=== EXERCISE AIM ===
Return only the final portion of the entries: the line with "Researcher: Is L58I" and every line after it, each one exact.

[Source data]

::::::

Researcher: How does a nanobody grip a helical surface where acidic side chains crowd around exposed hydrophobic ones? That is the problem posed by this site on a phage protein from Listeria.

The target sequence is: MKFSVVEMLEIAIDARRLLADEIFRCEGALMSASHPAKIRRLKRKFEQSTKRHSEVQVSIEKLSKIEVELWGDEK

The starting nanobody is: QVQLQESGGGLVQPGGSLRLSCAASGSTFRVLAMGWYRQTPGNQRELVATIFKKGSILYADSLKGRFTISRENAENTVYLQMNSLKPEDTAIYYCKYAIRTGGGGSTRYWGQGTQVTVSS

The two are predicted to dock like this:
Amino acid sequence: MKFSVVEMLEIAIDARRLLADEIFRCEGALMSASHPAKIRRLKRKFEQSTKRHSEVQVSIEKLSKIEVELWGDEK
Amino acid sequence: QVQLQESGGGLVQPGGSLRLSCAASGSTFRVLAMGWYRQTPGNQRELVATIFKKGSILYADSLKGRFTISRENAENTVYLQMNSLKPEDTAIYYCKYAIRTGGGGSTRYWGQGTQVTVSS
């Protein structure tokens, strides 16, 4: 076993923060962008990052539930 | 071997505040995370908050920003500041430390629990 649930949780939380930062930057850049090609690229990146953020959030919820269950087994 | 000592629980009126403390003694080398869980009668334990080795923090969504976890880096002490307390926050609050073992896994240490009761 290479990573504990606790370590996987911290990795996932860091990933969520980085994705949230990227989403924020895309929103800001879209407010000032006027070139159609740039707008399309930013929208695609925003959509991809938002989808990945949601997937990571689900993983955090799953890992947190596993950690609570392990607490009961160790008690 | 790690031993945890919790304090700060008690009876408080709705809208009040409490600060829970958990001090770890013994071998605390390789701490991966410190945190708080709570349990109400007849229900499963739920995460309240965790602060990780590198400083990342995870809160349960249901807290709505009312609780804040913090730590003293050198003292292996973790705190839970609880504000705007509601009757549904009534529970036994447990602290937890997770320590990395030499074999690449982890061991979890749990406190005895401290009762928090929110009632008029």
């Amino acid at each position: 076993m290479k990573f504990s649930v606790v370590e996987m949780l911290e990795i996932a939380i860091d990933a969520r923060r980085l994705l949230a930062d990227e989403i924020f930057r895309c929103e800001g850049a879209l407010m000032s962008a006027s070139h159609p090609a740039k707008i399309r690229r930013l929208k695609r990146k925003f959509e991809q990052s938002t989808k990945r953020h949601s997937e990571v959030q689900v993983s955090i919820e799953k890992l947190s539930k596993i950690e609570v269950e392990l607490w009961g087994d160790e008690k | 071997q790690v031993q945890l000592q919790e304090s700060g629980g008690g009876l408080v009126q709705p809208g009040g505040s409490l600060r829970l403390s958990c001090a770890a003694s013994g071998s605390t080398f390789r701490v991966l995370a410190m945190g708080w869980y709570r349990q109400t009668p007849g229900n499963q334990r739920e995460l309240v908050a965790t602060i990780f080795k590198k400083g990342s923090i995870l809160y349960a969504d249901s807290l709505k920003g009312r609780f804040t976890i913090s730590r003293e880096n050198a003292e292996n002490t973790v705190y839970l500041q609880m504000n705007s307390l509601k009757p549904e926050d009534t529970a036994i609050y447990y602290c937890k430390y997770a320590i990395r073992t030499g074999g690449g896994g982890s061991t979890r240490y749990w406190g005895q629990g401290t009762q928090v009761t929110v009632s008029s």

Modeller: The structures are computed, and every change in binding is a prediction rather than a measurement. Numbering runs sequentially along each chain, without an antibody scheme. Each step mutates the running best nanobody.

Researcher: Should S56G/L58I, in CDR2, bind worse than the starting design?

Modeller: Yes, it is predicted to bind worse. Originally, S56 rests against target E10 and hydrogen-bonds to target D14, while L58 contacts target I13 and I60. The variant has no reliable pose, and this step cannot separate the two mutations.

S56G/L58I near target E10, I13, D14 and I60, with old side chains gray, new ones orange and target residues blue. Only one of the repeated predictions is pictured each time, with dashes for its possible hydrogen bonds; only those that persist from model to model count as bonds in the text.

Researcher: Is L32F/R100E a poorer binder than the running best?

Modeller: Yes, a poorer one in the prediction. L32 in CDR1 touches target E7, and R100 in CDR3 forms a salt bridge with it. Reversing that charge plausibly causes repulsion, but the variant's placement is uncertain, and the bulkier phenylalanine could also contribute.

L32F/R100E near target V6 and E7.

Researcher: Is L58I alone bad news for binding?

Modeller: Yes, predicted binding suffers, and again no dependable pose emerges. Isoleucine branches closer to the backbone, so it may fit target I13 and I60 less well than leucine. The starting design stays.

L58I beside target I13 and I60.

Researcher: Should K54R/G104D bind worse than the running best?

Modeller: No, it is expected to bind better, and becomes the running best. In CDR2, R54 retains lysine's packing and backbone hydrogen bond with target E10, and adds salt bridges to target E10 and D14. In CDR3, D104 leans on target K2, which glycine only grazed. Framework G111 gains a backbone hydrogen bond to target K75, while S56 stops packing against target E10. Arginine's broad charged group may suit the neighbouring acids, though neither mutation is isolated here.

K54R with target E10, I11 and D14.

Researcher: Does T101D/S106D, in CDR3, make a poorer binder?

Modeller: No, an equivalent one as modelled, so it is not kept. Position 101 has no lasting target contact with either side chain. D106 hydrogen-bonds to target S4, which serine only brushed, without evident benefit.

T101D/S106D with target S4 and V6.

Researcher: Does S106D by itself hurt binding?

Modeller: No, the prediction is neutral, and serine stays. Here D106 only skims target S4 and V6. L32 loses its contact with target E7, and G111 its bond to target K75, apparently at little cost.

::::::

=== RESPONSE FOR THIS EXERCISE ===
Researcher: Is L58I alone bad news for binding?

Modeller: Yes, predicted binding suffers, and again no dependable pose emerges. Isoleucine branches closer to the backbone, so it may fit target I13 and I60 less well than leucine. The starting design stays.

L58I beside target I13 and I60.

Researcher: Should K54R/G104D bind worse than the running best?

Modeller: No, it is expected to bind better, and becomes the running best. In CDR2, R54 retains lysine's packing and backbone hydrogen bond with target E10, and adds salt bridges to target E10 and D14. In CDR3, D104 leans on target K2, which glycine only grazed. Framework G111 gains a backbone hydrogen bond to target K75, while S56 stops packing against target E10. Arginine's broad charged group may suit the neighbouring acids, though neither mutation is isolated here.

K54R with target E10, I11 and D14.

Researcher: Does T101D/S106D, in CDR3, make a poorer binder?

Modeller: No, an equivalent one as modelled, so it is not kept. Position 101 has no lasting target contact with either side chain. D106 hydrogen-bonds to target S4, which serine only brushed, without evident benefit.

T101D/S106D with target S4 and V6.

Researcher: Does S106D by itself hurt binding?

Modeller: No, the prediction is neutral, and serine stays. Here D106 only skims target S4 and V6. L32 loses its contact with target E7, and G111 its bond to target K75, apparently at little cost.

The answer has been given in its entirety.